[[ Material for this exercise open ]]

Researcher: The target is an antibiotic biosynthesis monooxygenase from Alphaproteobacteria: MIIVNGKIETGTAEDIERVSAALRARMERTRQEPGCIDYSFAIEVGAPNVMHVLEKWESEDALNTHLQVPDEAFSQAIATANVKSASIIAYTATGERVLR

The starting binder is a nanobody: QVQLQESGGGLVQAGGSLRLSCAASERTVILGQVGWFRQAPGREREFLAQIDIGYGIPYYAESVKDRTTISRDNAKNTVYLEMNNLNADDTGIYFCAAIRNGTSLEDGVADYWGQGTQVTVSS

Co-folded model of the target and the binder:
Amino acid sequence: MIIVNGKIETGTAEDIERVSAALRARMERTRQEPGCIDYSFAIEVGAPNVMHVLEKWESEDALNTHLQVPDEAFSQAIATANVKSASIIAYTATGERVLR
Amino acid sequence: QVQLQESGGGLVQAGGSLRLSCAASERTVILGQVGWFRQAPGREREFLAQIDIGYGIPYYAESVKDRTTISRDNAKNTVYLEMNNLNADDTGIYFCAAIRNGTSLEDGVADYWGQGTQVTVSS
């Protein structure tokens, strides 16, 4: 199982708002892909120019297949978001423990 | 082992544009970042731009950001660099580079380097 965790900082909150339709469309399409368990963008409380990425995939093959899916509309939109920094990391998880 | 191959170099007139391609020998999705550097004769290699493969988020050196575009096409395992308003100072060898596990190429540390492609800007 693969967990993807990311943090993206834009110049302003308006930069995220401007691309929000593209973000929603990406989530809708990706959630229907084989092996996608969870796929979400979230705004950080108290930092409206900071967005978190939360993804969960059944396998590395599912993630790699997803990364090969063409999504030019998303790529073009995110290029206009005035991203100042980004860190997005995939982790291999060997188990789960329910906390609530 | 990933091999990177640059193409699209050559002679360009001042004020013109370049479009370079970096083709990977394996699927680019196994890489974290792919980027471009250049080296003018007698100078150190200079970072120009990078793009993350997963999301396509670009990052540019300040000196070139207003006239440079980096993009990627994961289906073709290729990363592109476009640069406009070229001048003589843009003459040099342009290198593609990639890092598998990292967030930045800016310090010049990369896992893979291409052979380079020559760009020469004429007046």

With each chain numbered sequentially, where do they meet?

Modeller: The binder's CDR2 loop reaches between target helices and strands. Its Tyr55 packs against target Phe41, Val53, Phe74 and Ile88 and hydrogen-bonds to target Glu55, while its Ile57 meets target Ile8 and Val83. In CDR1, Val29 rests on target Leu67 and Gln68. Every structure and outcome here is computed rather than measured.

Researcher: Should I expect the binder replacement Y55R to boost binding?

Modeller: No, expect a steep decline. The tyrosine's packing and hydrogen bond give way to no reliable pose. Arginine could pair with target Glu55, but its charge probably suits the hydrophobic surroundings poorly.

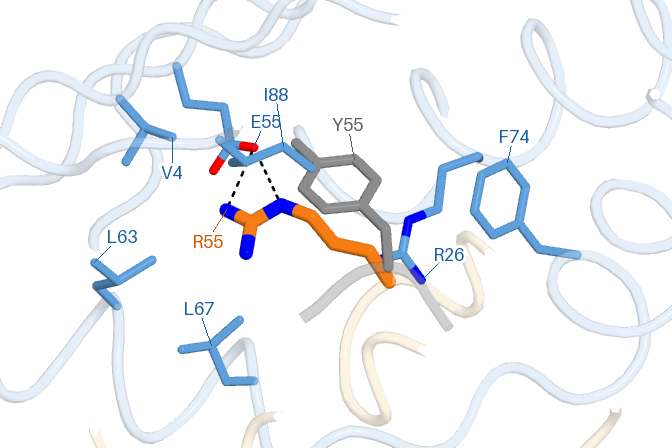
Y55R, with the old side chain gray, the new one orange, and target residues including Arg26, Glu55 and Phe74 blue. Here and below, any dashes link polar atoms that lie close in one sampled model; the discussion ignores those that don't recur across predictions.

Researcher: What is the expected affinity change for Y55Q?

[[ Material for this exercise closed ]]

### Work request
Using the data above, write out every line exactly, leaving the images behind.

### Result
Researcher: The target is an antibiotic biosynthesis monooxygenase from Alphaproteobacteria: MIIVNGKIETGTAEDIERVSAALRARMERTRQEPGCIDYSFAIEVGAPNVMHVLEKWESEDALNTHLQVPDEAFSQAIATANVKSASIIAYTATGERVLR

The starting binder is a nanobody: QVQLQESGGGLVQAGGSLRLSCAASERTVILGQVGWFRQAPGREREFLAQIDIGYGIPYYAESVKDRTTISRDNAKNTVYLEMNNLNADDTGIYFCAAIRNGTSLEDGVADYWGQGTQVTVSS

Co-folded model of the target and the binder:
Amino acid sequence: MIIVNGKIETGTAEDIERVSAALRARMERTRQEPGCIDYSFAIEVGAPNVMHVLEKWESEDALNTHLQVPDEAFSQAIATANVKSASIIAYTATGERVLR
Amino acid sequence: QVQLQESGGGLVQAGGSLRLSCAASERTVILGQVGWFRQAPGREREFLAQIDIGYGIPYYAESVKDRTTISRDNAKNTVYLEMNNLNADDTGIYFCAAIRNGTSLEDGVADYWGQGTQVTVSS
């Protein structure tokens, strides 16, 4: 199982708002892909120019297949978001423990 | 082992544009970042731009950001660099580079380097 965790900082909150339709469309399409368990963008409380990425995939093959899916509309939109920094990391998880 | 191959170099007139391609020998999705550097004769290699493969988020050196575009096409395992308003100072060898596990190429540390492609800007 693969967990993807990311943090993206834009110049302003308006930069995220401007691309929000593209973000929603990406989530809708990706959630229907084989092996996608969870796929979400979230705004950080108290930092409206900071967005978190939360993804969960059944396998590395599912993630790699997803990364090969063409999504030019998303790529073009995110290029206009005035991203100042980004860190997005995939982790291999060997188990789960329910906390609530 | 990933091999990177640059193409699209050559002679360009001042004020013109370049479009370079970096083709990977394996699927680019196994890489974290792919980027471009250049080296003018007698100078150190200079970072120009990078793009993350997963999301396509670009990052540019300040000196070139207003006239440079980096993009990627994961289906073709290729990363592109476009640069406009070229001048003589843009003459040099342009290198593609990639890092598998990292967030930045800016310090010049990369896992893979291409052979380079020559760009020469004429007046």

With each chain numbered sequentially, where do they meet?

Modeller: The binder's CDR2 loop reaches between target helices and strands. Its Tyr55 packs against target Phe41, Val53, Phe74 and Ile88 and hydrogen-bonds to target Glu55, while its Ile57 meets target Ile8 and Val83. In CDR1, Val29 rests on target Leu67 and Gln68. Every structure and outcome here is computed rather than measured.

Researcher: Should I expect the binder replacement Y55R to boost binding?

Modeller: No, expect a steep decline. The tyrosine's packing and hydrogen bond give way to no reliable pose. Arginine could pair with target Glu55, but its charge probably suits the hydrophobic surroundings poorly.

Y55R, with the old side chain gray, the new one orange, and target residues including Arg26, Glu55 and Phe74 blue. Here and below, any dashes link polar atoms that lie close in one sampled model; the discussion ignores those that don't recur across predictions.

Researcher: What is the expected affinity change for Y55Q?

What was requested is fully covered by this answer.